I recently acquired a new machine; wishing to start fresh, I wanted to go with less of a shotgun approach and more of a surgical strike for installations. This got me looking into using Homebrew and Homebrew Cask.

Homebrew is a package manager for MacOS that’s very good at handling installation of things like PHP, Node, and utilities like wget. There exists an extension, Homebrew Cask which targets larger GUI applications, such as PHP Storm or Virtual Box.

These tools make it quick and simple to install applications via the command line. To make it even easier, I compiled a list of the applications I use during my core workday and created a bash script to handle the installation of everything from Homebrew and Cask to the individual apps. Get the script!

Running this script is as easy as:

					chmod a+x essentials-installer.sh
				
					./essentials-installer.sh
				

You will be prompted for passwords as the script goes on. Please look at the script and remove any items you do not wish. I have many apps that you may not want there!

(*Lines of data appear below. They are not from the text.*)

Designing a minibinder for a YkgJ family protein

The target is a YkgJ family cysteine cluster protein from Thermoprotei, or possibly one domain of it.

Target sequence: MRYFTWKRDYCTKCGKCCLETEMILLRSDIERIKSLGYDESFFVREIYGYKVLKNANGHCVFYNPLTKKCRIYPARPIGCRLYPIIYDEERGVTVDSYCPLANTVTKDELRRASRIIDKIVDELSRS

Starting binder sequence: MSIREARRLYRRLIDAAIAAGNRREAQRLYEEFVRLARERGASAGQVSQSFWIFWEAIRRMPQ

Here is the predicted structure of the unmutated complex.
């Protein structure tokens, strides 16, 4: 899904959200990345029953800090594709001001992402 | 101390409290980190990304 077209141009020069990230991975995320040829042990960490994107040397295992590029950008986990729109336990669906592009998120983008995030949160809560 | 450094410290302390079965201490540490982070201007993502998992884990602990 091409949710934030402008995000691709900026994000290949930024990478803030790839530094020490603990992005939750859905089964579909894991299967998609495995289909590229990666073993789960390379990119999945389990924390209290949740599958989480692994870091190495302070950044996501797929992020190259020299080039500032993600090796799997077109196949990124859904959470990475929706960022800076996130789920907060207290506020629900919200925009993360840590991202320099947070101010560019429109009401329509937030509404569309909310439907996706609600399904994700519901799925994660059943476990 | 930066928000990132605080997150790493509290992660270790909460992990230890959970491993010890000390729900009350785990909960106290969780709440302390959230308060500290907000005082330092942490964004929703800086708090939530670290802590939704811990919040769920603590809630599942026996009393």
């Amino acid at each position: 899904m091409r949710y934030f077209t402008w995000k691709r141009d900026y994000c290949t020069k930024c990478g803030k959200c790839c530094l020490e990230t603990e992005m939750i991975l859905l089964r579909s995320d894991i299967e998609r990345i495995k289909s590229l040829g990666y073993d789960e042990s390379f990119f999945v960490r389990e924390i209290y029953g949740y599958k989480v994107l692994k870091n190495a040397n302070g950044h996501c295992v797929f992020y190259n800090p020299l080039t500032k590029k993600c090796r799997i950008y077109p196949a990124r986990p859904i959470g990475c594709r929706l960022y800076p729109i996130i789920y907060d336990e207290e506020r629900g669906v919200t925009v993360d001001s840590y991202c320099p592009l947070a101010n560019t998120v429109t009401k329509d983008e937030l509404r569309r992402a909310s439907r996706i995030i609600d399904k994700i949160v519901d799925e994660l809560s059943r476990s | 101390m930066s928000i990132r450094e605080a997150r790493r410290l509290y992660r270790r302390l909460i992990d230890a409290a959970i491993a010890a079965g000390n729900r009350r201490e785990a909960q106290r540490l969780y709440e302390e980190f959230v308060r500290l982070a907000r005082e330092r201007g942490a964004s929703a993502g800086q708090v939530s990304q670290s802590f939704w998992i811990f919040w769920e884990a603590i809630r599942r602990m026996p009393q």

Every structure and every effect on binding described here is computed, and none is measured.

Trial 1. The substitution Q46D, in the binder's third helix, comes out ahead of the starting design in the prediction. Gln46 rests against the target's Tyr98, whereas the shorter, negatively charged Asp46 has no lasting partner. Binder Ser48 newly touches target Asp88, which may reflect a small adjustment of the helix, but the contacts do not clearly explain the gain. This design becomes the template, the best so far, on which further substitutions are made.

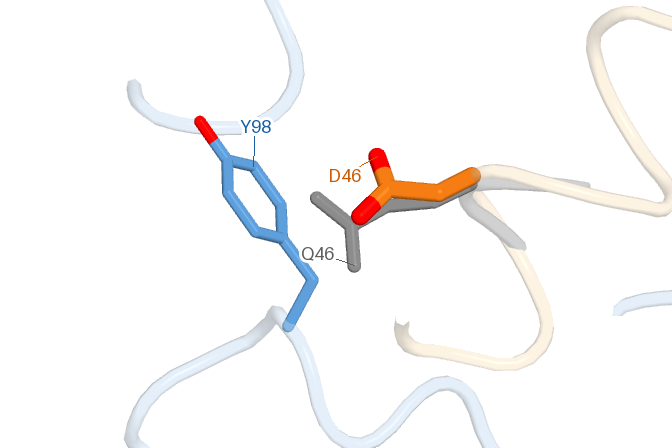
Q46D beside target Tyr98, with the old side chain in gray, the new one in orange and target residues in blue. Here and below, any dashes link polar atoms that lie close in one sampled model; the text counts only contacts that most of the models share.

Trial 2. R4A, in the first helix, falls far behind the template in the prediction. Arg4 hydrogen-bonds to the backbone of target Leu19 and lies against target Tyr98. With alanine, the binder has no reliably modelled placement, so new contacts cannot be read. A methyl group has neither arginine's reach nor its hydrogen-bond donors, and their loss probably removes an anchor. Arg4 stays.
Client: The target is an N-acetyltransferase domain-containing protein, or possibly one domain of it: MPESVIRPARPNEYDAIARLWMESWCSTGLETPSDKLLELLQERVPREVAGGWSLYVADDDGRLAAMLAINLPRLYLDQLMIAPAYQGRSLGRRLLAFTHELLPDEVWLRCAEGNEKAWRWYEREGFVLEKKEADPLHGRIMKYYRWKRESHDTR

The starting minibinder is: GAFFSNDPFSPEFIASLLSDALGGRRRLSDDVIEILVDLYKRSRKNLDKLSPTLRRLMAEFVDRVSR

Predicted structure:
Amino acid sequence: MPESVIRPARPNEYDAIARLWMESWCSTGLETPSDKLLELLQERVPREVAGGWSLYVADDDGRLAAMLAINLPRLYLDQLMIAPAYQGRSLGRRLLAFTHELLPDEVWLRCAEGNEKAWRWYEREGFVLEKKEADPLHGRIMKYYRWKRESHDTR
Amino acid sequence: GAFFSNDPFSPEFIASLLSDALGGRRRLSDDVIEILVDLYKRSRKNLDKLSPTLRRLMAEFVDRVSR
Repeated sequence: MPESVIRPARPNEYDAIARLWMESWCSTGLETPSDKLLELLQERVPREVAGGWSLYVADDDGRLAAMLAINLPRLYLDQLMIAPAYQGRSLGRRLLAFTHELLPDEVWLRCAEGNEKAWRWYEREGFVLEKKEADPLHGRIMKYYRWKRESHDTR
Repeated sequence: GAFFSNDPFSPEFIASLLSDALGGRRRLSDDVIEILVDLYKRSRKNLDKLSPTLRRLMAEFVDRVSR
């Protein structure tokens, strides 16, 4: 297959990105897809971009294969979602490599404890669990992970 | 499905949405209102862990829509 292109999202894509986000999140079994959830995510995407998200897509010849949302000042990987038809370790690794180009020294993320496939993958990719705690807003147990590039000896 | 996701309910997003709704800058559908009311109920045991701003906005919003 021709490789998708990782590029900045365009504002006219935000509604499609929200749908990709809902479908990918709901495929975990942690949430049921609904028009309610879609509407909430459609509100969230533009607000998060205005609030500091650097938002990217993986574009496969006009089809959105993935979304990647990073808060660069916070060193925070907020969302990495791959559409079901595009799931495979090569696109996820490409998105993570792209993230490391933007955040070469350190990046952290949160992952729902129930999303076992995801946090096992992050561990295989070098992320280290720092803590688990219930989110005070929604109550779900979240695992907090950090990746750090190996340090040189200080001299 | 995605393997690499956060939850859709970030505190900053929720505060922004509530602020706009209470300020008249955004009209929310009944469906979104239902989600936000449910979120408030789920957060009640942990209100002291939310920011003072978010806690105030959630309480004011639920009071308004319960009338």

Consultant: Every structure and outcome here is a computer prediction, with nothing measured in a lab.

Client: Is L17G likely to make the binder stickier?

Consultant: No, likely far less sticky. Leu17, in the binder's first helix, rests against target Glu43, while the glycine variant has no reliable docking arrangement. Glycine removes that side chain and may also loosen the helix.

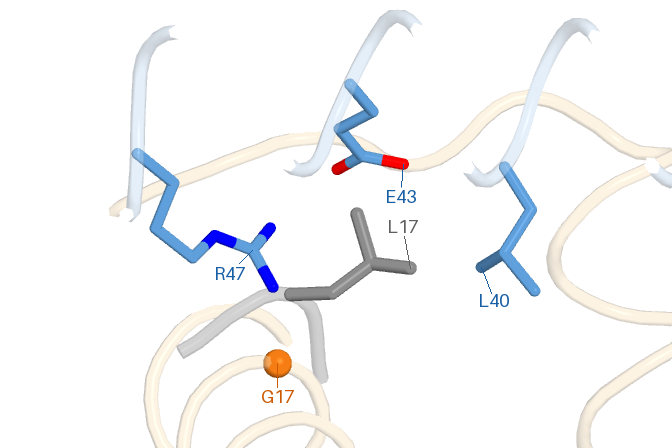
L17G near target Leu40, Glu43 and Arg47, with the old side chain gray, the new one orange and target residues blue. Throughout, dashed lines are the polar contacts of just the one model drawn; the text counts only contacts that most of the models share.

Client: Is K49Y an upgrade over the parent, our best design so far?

As this script runs, it will check that any of these applications exist and skip them if so. No need to worry about duplication. On that note – I want to keep my system organized so if I have an application installed, I’d want to make sure it was installed via Homebrew or Cask, so I can get a nice list out of everything and have one place to update. Enter Homebrew Cask Replacer. This will run through and swap out existing apps with their Homebrew Cask equivalent, tidying up.